What choice aligns with our current scale?
What choice fits our resource constraints?
Looking at successful startups, you often find they made unconventional tooling choices early on:
Stripe used IRC for team communication well into their growth phase
Figma built on WebGL when desktop apps were considered the "safe" choice
Discord built on Elixir when most companies would have… not
Netflix chose to stream video over the internet when mailing DVDs was working fine
These weren't just different choices – they were choices that looked wrong to industry veterans. They were choices that someone coming from a large company would have advised against. They were choices that required conviction and understanding of first principles rather than pattern matching to existing solutions.
The Startup Advantage
This brings us to the core insight: startups don't win by making safer choices than incumbents. They win by making different choices that leverage their structural advantages:
No legacy systems to maintain
No existing customers to satisfy
No organizational processes to follow
No quarterly earnings to hit
No existing revenue streams to protect
When a startup employee pushes for "enterprise" solutions, they're effectively advocating for voluntarily taking on enterprise constraints without enterprise resources. This is the worst of both worlds.
The Correct Response
So what should you do when someone in your startup advocates for an "IBM choice"?

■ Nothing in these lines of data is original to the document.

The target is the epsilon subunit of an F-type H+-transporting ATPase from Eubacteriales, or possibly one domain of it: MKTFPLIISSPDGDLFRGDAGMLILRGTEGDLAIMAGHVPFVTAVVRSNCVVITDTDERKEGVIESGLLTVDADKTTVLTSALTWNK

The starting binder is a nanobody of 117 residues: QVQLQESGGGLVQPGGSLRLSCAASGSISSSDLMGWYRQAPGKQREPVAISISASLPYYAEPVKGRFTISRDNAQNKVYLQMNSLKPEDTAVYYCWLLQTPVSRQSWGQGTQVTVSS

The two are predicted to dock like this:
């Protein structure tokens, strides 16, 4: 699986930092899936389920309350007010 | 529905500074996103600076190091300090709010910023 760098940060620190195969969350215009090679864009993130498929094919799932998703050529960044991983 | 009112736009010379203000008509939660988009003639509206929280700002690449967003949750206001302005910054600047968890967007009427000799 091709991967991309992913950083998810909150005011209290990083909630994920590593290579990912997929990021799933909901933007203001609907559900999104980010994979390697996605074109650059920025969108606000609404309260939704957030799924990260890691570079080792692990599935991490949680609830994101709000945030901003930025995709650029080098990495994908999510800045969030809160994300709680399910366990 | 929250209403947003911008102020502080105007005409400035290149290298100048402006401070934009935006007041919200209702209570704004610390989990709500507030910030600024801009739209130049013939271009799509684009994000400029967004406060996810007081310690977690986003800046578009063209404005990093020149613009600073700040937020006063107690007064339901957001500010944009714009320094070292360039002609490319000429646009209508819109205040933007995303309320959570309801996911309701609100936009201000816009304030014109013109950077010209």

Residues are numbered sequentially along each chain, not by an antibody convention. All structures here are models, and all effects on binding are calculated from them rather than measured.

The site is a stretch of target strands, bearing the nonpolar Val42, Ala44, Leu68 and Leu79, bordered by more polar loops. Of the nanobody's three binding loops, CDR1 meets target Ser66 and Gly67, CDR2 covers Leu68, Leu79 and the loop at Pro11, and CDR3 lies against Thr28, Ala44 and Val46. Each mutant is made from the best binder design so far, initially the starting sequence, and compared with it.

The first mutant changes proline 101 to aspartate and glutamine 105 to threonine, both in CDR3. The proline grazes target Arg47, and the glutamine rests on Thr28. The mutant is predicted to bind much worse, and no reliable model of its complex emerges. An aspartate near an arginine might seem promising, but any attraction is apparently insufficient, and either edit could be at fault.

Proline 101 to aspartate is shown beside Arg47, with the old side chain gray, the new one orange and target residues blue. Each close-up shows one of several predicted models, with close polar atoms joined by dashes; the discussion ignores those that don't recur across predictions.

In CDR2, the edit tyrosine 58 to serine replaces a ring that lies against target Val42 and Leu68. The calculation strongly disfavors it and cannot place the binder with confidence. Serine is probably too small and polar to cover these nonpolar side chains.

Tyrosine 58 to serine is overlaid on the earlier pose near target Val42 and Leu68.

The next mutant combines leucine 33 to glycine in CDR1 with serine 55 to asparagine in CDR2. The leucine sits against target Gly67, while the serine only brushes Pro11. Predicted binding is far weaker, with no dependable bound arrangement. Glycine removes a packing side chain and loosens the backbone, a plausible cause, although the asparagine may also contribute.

First, understand their reasoning. Sometimes people default to enterprise solutions because they don't know alternatives exist. This is fixable through education.
But if someone consistently pushes for choices that:
Prioritize their resume over company outcomes
Optimize for hypothetical future scale over current needs
Focus on minimizing downside rather than maximizing upside
Pattern match to large company solutions rather than first principles thinking
Then yes, you should fire them. Not because they made a bad choice, but because they've demonstrated they fundamentally don't understand startup dynamics. They're optimizing for the wrong things, and that won't change with a single decision.
The Way Forward
The real lesson of "nobody got fired for buying IBM" isn't about IBM – it's about incentive structures. In large companies, individual career risk and company risk are often disconnected. You can make choices that are bad for the company but good for your career.

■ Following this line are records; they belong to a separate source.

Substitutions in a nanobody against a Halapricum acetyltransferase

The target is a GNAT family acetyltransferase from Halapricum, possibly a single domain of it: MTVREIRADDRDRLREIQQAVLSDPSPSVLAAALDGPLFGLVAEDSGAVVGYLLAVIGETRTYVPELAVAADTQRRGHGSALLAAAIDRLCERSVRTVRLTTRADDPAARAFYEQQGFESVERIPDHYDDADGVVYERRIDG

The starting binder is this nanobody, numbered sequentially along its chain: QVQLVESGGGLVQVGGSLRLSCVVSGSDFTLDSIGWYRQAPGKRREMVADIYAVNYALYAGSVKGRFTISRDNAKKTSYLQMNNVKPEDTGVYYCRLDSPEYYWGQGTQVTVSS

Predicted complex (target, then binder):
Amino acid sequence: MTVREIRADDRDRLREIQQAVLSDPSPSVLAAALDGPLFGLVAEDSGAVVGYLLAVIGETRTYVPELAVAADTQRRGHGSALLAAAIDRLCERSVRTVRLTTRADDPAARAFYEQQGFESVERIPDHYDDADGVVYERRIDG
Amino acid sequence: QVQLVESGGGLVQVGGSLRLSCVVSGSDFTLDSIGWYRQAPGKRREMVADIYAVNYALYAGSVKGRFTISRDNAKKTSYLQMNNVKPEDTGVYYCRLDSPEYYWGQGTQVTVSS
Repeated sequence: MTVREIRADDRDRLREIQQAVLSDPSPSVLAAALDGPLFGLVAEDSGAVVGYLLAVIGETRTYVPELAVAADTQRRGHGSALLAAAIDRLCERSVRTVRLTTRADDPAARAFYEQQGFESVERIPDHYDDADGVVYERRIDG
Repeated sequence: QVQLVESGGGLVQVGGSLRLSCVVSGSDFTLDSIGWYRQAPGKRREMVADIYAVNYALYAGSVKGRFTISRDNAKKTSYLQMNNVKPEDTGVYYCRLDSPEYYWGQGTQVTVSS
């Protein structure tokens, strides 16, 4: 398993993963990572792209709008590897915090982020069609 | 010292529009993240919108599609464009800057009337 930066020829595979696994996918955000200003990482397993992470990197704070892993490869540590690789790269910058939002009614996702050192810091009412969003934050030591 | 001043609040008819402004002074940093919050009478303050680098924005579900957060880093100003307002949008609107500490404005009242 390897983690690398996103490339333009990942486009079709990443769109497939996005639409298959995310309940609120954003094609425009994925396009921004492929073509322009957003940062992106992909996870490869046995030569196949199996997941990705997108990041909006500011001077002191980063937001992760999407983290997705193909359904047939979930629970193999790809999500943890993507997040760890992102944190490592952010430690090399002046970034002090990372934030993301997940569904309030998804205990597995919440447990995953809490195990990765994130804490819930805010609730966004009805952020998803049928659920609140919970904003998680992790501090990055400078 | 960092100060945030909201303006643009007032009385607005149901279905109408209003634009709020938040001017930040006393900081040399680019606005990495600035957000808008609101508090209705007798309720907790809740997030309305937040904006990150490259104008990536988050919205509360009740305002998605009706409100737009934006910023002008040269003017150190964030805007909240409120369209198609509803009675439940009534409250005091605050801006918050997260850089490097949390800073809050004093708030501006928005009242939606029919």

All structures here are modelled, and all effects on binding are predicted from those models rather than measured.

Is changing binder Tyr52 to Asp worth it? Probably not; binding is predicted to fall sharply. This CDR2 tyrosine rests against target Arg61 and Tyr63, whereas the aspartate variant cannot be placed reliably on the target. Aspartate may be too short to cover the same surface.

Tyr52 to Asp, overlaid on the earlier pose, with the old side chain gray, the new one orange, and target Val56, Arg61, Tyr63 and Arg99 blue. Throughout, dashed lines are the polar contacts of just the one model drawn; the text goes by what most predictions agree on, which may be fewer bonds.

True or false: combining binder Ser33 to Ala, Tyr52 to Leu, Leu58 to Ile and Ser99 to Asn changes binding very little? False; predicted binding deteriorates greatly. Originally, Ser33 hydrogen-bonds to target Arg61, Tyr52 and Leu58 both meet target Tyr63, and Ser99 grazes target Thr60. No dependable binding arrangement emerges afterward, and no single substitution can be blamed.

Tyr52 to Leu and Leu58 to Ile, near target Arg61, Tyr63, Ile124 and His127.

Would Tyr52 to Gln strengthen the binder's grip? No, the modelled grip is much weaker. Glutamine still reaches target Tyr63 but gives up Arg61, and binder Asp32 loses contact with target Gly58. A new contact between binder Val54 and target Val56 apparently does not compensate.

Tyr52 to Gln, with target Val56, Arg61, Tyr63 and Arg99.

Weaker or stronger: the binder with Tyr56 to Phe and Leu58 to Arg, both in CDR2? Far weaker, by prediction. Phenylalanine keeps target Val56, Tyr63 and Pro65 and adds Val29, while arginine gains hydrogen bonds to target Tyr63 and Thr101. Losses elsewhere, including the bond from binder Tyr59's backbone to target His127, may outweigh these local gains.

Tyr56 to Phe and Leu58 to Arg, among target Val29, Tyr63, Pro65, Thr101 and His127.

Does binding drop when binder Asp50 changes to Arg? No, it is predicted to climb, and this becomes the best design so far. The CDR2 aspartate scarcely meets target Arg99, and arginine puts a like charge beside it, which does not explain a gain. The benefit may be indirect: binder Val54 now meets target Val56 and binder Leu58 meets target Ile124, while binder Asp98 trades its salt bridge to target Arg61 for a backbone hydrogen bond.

In a well-run startup, this shouldn't be possible. The incentives should be aligned so that what's good for the company is good for employees. If someone is making choices that optimize for their individual career safety over company success, that's a sign your incentives aren't properly aligned.
This means equity that matters. This means celebrating intelligent risk-taking. This means creating a culture where "nobody got fired for making the right choice for the company, even if it looked risky on paper."
Because ultimately, the real risk isn't choosing the wrong tool. The real risk is hiring people who don't understand that startups win by being different, not by being safe.
In other words, fire them for buying IBM. Your startup's life depends on it.